Bremer studierte Rechts- und Politikwissenschaften und absolvierte 1970 sein zweites juristisches Staatsexamen. Anschließend arbeitete er 19 Jahre für die Zeitschrift Stern und war von 1986 bis 1989 als einer von drei Chefredakteuren tätig. Danach wechselte er zum Axel Springer Verlag als Unternehmenssprecher. 1981 veröffentlichte er mit Wolf Perdelwitz beim Berliner Verlag Olle & Wolter das Buch Geisel Europa mit der Lagekarte von Tausenden von Atomwaffen auf deutschem Boden, das großes Aufsehen erregte und die Debatte um Auf- und Abrüstungsbemühungen nachhaltig bereicherte. Im Fernsehen bekannt wurde er durch die mitternächtliche Nachrichtensendung RTL Nachtjournal auf dem Privatsender RTL, die er ab Ende 1993 entwickelte und vom 3. Januar 1994 bis zum 6. Januar 2004 leitete und moderierte.

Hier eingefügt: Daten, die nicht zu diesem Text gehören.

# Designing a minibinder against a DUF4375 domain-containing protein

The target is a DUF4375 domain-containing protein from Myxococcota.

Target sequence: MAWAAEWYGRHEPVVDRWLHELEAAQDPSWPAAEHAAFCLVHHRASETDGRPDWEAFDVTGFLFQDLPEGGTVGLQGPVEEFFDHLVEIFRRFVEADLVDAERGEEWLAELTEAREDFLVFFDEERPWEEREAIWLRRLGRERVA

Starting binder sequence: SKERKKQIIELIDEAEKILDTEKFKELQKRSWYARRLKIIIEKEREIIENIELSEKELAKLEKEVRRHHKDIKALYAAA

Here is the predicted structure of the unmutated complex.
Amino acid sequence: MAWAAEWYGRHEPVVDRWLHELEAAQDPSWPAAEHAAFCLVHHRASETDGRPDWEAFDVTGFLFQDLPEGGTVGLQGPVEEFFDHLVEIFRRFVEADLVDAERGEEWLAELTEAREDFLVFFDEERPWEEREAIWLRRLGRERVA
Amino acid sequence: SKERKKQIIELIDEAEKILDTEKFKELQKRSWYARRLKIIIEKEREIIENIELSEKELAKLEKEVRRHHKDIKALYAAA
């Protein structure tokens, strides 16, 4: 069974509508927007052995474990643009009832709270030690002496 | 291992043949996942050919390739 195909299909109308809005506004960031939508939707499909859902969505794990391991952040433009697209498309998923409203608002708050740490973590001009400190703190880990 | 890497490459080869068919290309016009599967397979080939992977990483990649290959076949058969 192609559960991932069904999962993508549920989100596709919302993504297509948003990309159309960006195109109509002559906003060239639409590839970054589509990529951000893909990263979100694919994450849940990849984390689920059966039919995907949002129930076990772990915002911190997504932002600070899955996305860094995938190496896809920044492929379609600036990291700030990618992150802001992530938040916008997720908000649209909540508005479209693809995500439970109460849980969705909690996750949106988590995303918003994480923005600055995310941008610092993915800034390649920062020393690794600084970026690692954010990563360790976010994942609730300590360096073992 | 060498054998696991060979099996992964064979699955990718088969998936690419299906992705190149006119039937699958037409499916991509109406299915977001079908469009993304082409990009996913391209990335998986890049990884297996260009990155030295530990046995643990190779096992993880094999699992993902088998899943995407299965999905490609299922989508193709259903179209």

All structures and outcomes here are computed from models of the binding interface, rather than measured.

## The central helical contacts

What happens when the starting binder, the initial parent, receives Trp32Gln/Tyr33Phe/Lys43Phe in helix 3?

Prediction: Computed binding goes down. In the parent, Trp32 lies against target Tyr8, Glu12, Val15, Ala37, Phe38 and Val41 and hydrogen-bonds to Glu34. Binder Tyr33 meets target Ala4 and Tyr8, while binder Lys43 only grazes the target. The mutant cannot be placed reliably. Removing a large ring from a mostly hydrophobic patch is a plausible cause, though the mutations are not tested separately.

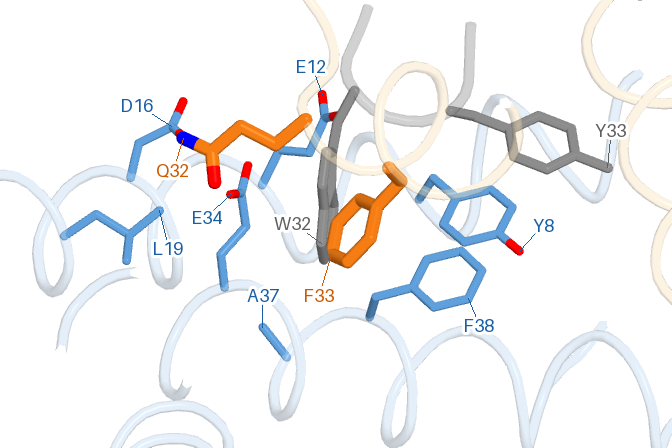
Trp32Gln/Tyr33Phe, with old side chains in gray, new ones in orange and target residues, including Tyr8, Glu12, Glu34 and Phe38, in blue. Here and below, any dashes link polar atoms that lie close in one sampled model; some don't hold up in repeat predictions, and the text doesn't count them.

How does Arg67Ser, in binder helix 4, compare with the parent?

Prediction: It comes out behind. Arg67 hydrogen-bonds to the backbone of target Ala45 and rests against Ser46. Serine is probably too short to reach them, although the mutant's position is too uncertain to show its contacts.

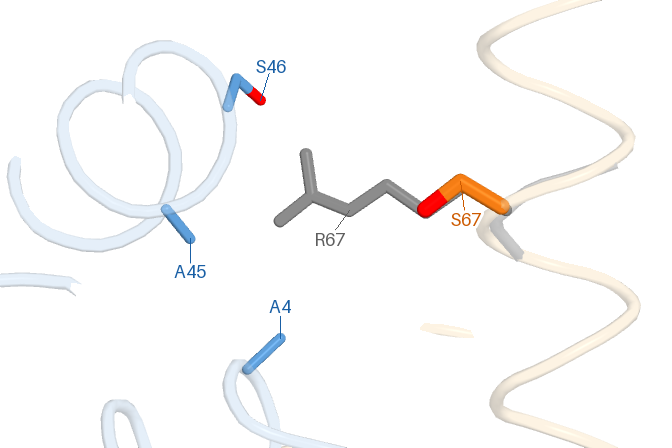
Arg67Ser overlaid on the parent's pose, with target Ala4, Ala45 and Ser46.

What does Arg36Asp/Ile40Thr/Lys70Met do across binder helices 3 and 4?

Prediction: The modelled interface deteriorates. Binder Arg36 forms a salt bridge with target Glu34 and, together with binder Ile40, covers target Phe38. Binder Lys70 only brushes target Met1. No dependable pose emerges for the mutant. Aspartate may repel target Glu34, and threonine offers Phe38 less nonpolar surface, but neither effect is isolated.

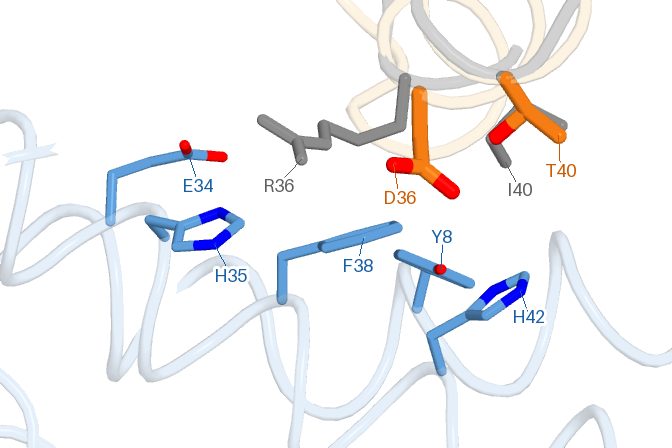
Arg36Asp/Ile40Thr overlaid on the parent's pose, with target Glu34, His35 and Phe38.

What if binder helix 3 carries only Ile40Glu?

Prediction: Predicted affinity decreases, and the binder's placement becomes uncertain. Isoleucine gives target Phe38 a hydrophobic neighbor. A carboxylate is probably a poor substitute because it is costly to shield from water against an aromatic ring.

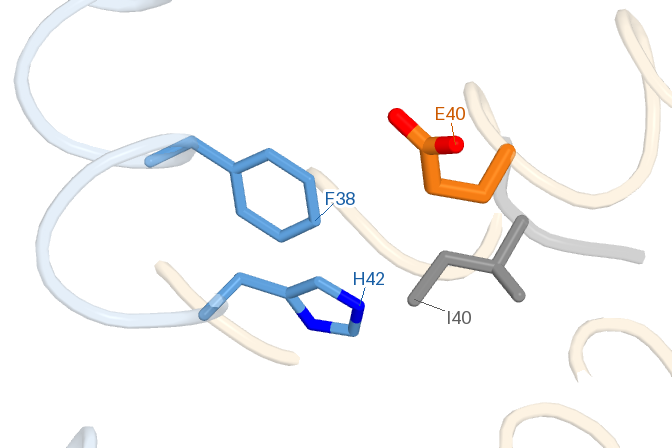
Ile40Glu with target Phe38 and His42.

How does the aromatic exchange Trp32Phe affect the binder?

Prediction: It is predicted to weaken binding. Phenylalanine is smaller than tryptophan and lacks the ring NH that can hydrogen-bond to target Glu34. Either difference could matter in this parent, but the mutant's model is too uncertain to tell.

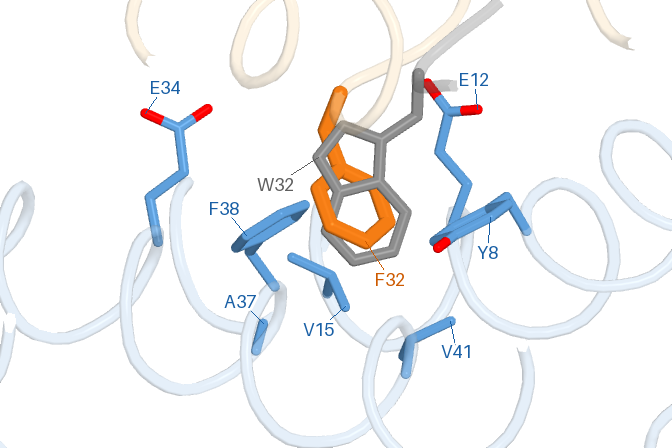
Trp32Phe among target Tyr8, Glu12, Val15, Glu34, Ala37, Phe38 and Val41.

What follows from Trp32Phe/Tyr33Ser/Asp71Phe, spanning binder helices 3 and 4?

Seit 2004 präsentiert er beim Nachrichtensender n-tv die Talkshow „Das Duell bei n-tv“.

Bremer war Mitglied der Christlichen Friedenskonferenz und beteiligte sich an der I. Allchristlichen Friedensversammlung 1961 in Prag.

Seit 1969 ist er mit Christl Rehmenklau-Bremer verheiratet und hat zwei Kinder.